The real problem is forgeries and spoofs.  Anyone can put any from
address they want on a mail message.  Viruses especially do this
routinely.  Any whitelist based only on the From: address will be
fooled by these.  You whitelist your network and those will pass right
through the checks.  If you can ensure that mail on your network is
not forged then whitelists for your network will be fine.  But if not,
then some viruses will undoubted forge your address and fool your
whitelists.

On my network I try hard to make sure that spoofed mail address from
my own domain cannot enter my domain.  But it is hard.  I really can't
do it.  For example this message to the mailing list leaves my
network, goes to the mailing list, then comes back into my network.
The message contains my From: address.  Any whitelist I would have on
my domain would be fooled if that were spoofed.

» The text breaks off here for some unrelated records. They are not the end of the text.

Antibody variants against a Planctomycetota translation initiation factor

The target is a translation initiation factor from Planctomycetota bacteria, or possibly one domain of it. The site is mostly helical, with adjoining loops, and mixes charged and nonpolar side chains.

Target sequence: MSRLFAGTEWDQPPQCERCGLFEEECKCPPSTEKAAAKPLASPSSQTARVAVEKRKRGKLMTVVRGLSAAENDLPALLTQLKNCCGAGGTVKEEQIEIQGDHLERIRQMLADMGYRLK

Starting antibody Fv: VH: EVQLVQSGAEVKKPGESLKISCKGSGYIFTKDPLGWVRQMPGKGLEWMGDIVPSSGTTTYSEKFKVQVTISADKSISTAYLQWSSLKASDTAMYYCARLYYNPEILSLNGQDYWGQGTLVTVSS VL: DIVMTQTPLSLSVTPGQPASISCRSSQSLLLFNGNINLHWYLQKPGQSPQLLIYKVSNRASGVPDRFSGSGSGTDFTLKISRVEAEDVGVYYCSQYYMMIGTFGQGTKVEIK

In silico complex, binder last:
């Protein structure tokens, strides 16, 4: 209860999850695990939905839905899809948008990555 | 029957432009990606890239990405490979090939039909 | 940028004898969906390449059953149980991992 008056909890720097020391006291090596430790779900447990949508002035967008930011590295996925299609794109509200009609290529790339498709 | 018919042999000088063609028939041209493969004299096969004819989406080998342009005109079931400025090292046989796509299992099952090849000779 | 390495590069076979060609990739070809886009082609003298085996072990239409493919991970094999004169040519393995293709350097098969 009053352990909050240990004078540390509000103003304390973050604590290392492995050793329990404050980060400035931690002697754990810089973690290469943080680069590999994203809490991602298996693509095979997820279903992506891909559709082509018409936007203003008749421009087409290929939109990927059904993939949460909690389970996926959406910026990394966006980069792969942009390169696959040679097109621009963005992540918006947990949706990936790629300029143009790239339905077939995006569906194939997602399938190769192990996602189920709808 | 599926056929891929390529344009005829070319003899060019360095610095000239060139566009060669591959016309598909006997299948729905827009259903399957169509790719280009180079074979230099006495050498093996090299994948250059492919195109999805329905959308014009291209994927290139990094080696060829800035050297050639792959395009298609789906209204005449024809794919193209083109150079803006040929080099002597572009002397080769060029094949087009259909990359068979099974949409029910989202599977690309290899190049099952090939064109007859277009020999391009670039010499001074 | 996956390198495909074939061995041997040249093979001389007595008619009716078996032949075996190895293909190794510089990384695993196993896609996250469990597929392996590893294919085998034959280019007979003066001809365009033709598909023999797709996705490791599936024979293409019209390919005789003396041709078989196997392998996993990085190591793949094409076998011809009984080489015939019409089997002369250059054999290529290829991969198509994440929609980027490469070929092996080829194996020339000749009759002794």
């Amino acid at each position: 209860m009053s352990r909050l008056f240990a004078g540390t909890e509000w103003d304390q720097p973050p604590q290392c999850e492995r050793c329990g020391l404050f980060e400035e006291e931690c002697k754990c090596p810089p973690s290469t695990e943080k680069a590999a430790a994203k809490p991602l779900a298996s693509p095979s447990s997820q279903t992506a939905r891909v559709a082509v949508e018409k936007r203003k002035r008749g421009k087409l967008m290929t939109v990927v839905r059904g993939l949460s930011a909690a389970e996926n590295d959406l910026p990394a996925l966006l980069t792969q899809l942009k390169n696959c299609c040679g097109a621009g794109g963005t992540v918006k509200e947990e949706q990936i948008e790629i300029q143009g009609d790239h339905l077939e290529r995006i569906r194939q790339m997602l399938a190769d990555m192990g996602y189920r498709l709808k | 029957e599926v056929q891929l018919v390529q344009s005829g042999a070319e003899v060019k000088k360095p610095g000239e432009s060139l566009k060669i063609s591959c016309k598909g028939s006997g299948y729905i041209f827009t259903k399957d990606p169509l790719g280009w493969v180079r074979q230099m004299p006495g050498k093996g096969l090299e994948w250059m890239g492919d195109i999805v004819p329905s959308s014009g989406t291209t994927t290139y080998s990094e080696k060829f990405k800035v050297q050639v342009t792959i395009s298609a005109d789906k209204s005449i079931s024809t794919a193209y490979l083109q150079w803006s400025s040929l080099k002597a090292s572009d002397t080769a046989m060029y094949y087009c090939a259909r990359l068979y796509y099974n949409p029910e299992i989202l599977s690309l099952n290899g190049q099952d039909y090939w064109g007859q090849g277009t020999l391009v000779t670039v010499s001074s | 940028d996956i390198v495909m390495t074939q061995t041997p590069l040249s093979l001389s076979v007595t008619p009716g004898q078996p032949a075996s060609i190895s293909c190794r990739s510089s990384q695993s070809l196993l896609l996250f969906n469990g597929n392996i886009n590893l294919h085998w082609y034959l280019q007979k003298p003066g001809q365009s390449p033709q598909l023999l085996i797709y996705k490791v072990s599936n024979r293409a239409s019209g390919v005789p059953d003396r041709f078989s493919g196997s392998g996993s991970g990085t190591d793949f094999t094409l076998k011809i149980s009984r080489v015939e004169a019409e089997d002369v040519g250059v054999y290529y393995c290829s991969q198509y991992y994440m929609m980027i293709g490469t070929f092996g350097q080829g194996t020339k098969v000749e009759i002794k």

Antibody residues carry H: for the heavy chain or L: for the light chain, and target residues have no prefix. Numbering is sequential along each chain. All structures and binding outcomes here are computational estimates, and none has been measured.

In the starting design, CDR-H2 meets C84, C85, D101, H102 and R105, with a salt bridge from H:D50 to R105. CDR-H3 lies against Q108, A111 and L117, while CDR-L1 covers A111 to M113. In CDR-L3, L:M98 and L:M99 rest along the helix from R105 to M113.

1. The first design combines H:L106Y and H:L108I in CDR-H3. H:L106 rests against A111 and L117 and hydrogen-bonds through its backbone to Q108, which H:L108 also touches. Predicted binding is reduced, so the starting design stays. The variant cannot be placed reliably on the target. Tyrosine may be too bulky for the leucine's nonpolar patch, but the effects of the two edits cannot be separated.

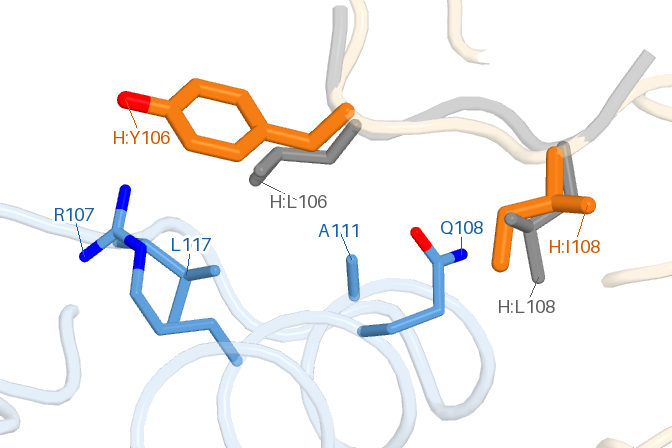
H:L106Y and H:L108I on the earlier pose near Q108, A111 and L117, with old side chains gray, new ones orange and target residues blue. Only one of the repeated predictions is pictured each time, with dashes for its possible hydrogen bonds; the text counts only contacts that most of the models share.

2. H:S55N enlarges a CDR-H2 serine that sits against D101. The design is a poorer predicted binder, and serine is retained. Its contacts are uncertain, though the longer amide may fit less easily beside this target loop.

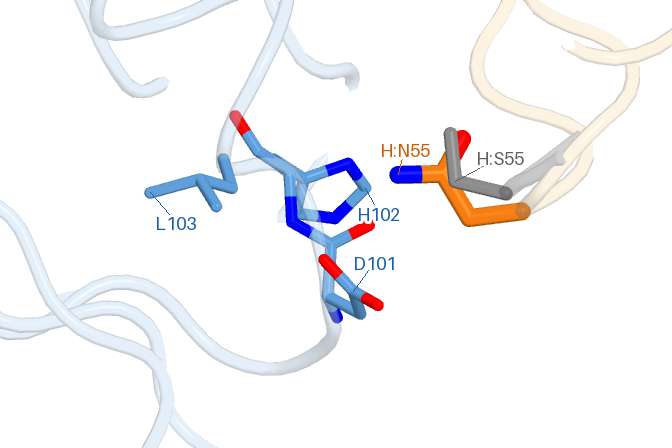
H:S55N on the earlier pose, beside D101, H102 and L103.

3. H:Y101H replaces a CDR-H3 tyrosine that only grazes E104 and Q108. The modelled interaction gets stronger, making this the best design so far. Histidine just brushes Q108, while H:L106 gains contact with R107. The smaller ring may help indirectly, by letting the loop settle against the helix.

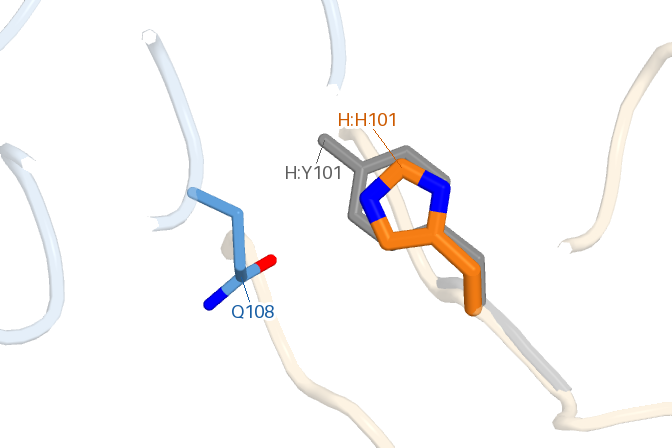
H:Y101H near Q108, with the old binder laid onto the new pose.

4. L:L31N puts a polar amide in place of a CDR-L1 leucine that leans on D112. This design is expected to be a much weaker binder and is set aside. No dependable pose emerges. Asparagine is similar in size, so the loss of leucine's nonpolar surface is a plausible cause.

Because of this problem I don't like any algorithm that by design
trusts the user.  "Who goes there, friend or foo?"  "Friend!"  "Well,
okay fine, you may pass."  Therefore I don't like simple "From: name"
whitelists.  They have that fundamental flaw.  I always try to avoid
them.

So then you ask what is the alternative?  In spamassassin it follows
the chain of hosts through the trusted_networks variable backtracking
through the Received: headers.  When it finds the point that mail
enterred your network it can use that foreign machine's IP address and
perform network checks.  If the mail never left the network it sets
ALL_TRUSTED which is good for negative points pushing the message to
the non-spam classification.

It would be great to have that capability available as a standalone
script outside of the full spamassassin check.  It was a check like
that I was suggesting to really know if the mail came from your
network.  But as far as I know it is not available outside of
spamassassin at this time.  If someone had the inclination they could
write that check in a standalone form.